The ill feeling between producers and domestic steel consumers in South Africa remains. ArcelorMittal South Africa (AMSA) has informed its customers that from next month it will be introducing a 'Sishen surcharge'. This has been initially set at R600 per tonne and will be reviewed on a monthly basis. The mill will have to pay Sishen Iron Ore Company (SIOC) commercial terms for future iron ore supplies. The announcement has been criticised by both government officials and end-users. Last month, the miner informed the steelmaker it was ending the long-term agreement to supply iron ore at cost-plus 3 percent.

Brazilian steelmakers have adopted different price strategies for April. Usiminas has raised its local steel quotations by 11 to 15 percent. The mill blamed higher raw material costs for the last adjustment. ArcelorMittal Brazil has opted to leave its domestic finished steel quotations unchanged. Local steel consumers have reacted cautiously to some of the latest offerings. A few market participants have found the new levels unacceptable and have turned to sourcing imported material.

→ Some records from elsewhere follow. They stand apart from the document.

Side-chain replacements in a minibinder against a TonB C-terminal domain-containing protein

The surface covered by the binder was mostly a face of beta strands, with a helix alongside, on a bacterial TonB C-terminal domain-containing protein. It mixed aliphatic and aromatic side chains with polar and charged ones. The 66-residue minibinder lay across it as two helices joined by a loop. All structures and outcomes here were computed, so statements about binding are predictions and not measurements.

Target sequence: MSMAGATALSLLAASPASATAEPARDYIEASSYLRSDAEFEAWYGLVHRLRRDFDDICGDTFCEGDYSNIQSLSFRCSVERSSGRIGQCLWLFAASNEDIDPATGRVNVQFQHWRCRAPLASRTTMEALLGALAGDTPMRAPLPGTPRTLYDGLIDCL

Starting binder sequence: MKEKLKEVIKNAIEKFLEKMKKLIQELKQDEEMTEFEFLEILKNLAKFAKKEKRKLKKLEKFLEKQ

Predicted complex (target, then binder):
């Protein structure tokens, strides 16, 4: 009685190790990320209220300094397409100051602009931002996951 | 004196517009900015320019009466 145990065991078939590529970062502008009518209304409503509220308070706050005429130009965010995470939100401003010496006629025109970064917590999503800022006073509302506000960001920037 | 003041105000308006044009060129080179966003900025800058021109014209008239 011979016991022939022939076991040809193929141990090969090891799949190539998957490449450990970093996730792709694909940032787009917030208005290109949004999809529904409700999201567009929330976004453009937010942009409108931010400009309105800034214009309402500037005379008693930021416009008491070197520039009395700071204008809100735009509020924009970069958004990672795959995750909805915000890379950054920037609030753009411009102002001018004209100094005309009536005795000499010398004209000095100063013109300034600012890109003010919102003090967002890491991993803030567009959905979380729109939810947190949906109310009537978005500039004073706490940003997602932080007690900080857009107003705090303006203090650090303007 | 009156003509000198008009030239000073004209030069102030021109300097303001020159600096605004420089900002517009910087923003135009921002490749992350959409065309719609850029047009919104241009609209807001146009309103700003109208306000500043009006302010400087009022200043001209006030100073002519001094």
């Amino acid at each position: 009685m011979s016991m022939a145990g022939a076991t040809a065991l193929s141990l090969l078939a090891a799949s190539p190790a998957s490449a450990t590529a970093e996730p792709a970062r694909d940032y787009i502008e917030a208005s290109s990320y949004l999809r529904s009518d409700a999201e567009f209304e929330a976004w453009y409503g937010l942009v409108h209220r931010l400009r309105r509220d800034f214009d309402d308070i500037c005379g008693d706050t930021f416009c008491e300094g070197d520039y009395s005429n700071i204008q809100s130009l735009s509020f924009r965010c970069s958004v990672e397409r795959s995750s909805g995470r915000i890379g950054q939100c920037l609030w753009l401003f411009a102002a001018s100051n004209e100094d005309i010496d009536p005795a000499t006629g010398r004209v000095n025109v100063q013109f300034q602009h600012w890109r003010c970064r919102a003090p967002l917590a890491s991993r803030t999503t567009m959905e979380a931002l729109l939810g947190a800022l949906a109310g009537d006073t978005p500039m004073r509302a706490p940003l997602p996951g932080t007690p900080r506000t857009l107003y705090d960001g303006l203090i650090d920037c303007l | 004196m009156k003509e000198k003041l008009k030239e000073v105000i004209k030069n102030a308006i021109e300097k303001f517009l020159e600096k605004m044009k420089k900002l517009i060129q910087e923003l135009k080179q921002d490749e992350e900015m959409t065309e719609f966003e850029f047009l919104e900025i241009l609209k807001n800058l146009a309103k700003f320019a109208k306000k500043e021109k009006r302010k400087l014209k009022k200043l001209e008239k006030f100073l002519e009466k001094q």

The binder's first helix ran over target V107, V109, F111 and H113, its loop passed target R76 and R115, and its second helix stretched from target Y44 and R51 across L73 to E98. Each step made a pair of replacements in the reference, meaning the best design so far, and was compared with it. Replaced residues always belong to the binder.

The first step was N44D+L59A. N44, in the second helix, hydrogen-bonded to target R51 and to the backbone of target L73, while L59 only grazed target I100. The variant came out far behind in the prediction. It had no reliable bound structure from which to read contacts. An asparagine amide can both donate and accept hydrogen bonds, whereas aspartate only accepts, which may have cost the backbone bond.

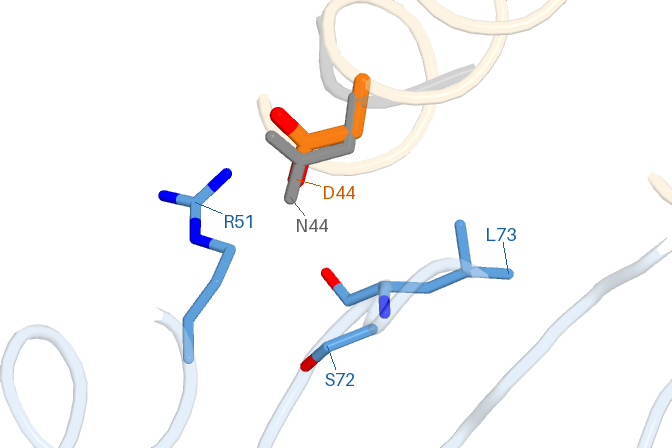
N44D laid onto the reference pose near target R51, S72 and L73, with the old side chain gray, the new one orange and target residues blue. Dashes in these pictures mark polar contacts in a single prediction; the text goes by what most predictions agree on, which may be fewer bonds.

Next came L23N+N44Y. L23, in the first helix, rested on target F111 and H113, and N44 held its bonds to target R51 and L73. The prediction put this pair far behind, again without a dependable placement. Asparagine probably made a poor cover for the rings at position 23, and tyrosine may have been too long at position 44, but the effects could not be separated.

The Mexican steel industry has lobbied the Calderon government to re-evaluate its plan to remove the existing tariffs on imported steel. Local steelmakers are looking for these measures to be retained for the foreseeable future. They are deemed necessary to protect incumbent market shares from aggressive foreign sellers. Unsurprisingly, end-users do not share this opinion. Imports free of duties, in their eyes, would introduce some much needed price competition into the market.

In the Russian Federation, the Federal Antimonopoly Service (FAS) has begun examining the domestic pricing strategies of Evraz, Mechel, Magnitogorsk Iron and Steel Works (MMK) and Severstal. Uralvagonzavod had complained to the federal body about the steep rise in the ex-works quotations it had received. The industry has stressed that local offers are still below the pre-financial crisis levels.

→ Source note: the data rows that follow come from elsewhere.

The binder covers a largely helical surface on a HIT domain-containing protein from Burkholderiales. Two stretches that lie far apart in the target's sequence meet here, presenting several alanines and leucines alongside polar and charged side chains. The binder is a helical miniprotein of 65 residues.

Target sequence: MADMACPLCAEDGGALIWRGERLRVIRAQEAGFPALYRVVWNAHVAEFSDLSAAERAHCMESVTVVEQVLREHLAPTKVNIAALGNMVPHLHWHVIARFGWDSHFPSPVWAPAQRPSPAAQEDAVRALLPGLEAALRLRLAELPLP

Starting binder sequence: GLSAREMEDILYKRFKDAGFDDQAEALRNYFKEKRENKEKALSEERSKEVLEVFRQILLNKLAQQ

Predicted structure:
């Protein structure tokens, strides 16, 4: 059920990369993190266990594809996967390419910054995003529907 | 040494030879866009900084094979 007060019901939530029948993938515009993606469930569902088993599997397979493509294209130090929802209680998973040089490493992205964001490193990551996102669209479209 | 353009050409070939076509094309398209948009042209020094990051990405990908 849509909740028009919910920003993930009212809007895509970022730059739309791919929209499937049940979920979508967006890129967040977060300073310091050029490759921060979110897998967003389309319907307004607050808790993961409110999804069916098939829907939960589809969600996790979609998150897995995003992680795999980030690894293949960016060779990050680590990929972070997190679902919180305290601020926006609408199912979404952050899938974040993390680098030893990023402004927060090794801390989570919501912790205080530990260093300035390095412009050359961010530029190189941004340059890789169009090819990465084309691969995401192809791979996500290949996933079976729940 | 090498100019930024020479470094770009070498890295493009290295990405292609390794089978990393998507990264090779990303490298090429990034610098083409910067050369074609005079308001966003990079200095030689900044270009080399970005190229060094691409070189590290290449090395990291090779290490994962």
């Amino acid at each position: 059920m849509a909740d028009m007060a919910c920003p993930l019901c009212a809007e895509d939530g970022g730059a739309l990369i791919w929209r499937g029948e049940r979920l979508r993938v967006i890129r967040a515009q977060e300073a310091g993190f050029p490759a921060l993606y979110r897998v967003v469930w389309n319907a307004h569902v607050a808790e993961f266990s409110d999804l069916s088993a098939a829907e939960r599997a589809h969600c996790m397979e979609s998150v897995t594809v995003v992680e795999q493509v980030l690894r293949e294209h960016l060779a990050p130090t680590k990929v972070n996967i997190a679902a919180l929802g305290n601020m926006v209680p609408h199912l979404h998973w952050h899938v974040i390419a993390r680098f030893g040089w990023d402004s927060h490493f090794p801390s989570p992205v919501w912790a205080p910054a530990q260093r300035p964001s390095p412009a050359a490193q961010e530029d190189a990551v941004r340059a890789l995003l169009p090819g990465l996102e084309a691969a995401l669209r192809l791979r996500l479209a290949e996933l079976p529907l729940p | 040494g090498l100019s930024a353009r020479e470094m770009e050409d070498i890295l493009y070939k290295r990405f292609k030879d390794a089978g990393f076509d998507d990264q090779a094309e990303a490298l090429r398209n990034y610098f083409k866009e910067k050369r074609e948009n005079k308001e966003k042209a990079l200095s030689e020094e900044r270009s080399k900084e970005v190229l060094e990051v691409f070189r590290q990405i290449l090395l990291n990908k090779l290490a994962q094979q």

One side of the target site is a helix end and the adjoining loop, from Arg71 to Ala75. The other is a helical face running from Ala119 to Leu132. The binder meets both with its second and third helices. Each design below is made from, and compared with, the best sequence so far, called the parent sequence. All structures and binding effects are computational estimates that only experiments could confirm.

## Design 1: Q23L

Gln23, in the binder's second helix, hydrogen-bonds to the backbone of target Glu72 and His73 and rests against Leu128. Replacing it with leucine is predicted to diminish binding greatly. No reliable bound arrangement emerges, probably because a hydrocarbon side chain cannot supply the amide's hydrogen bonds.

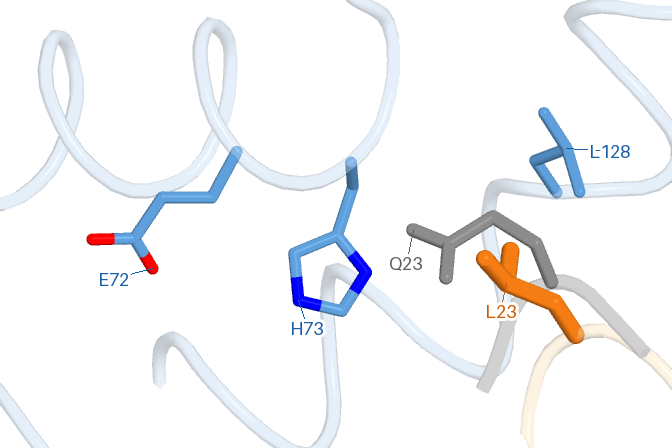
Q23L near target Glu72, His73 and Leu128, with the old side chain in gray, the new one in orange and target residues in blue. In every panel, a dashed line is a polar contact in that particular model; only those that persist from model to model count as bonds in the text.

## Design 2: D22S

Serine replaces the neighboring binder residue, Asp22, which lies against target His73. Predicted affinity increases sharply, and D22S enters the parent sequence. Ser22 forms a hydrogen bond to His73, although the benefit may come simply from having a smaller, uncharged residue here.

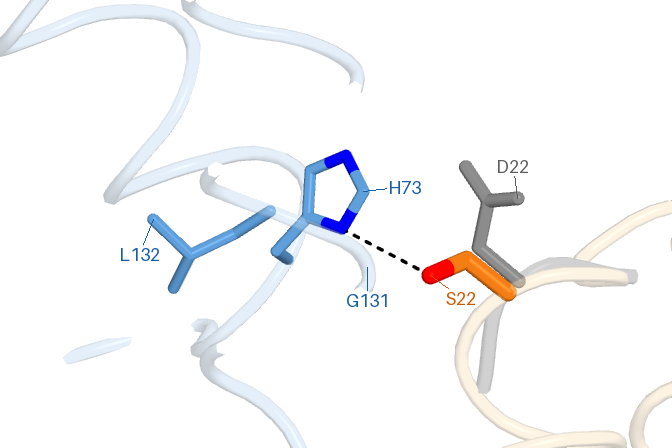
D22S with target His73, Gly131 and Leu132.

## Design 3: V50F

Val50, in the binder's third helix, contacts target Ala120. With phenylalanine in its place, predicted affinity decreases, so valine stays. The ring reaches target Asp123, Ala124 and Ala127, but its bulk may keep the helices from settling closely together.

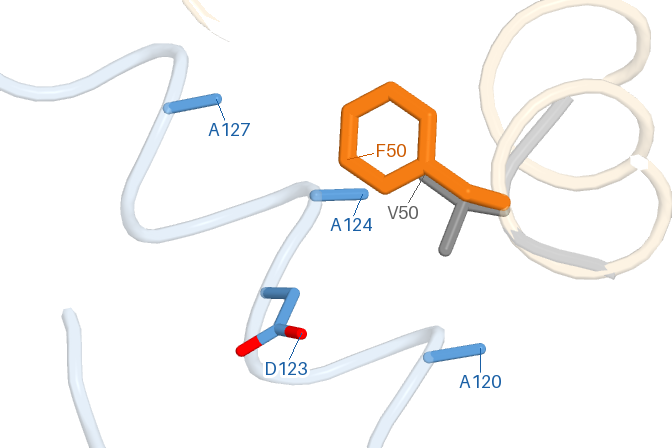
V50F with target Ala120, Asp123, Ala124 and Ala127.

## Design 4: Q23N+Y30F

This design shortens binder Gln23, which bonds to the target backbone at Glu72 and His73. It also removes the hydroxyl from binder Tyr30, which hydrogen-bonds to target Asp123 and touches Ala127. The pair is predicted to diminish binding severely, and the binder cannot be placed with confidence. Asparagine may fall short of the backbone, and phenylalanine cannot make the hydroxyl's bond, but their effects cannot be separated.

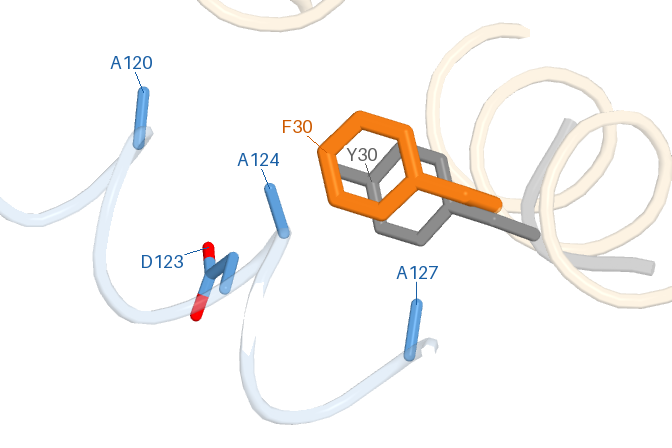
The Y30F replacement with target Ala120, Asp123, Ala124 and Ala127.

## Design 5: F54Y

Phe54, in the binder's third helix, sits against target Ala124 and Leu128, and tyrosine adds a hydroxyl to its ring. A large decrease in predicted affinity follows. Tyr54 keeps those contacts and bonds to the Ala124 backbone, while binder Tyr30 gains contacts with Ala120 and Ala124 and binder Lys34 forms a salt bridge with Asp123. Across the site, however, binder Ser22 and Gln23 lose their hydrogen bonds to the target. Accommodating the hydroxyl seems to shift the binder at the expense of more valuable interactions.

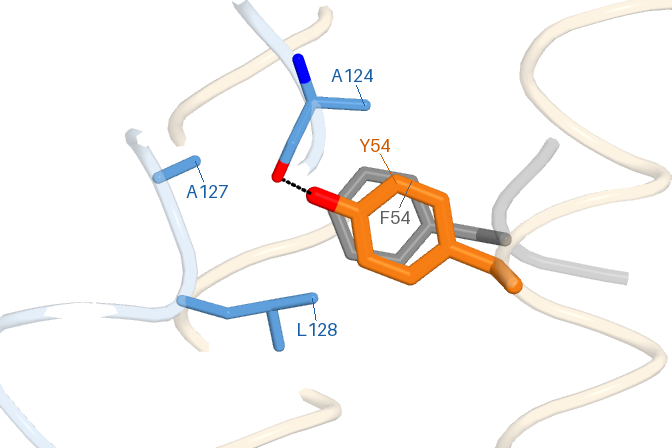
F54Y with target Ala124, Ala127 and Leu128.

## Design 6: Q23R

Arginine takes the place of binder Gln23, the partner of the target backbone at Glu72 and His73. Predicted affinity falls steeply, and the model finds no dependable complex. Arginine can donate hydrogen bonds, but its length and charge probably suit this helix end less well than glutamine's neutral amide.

Ukraine is locked in a period of low demand and weak buyer sentiment. Procurement activity is mostly trader led. The industry has blamed the recent price surge on the cost of raw material. Shortages of certain products have not been helpful. In previous years, the industry could rely on orders from on-going work related to major state-funded infrastructure projects. Presently this is not possible, as the government's budget has not been approved.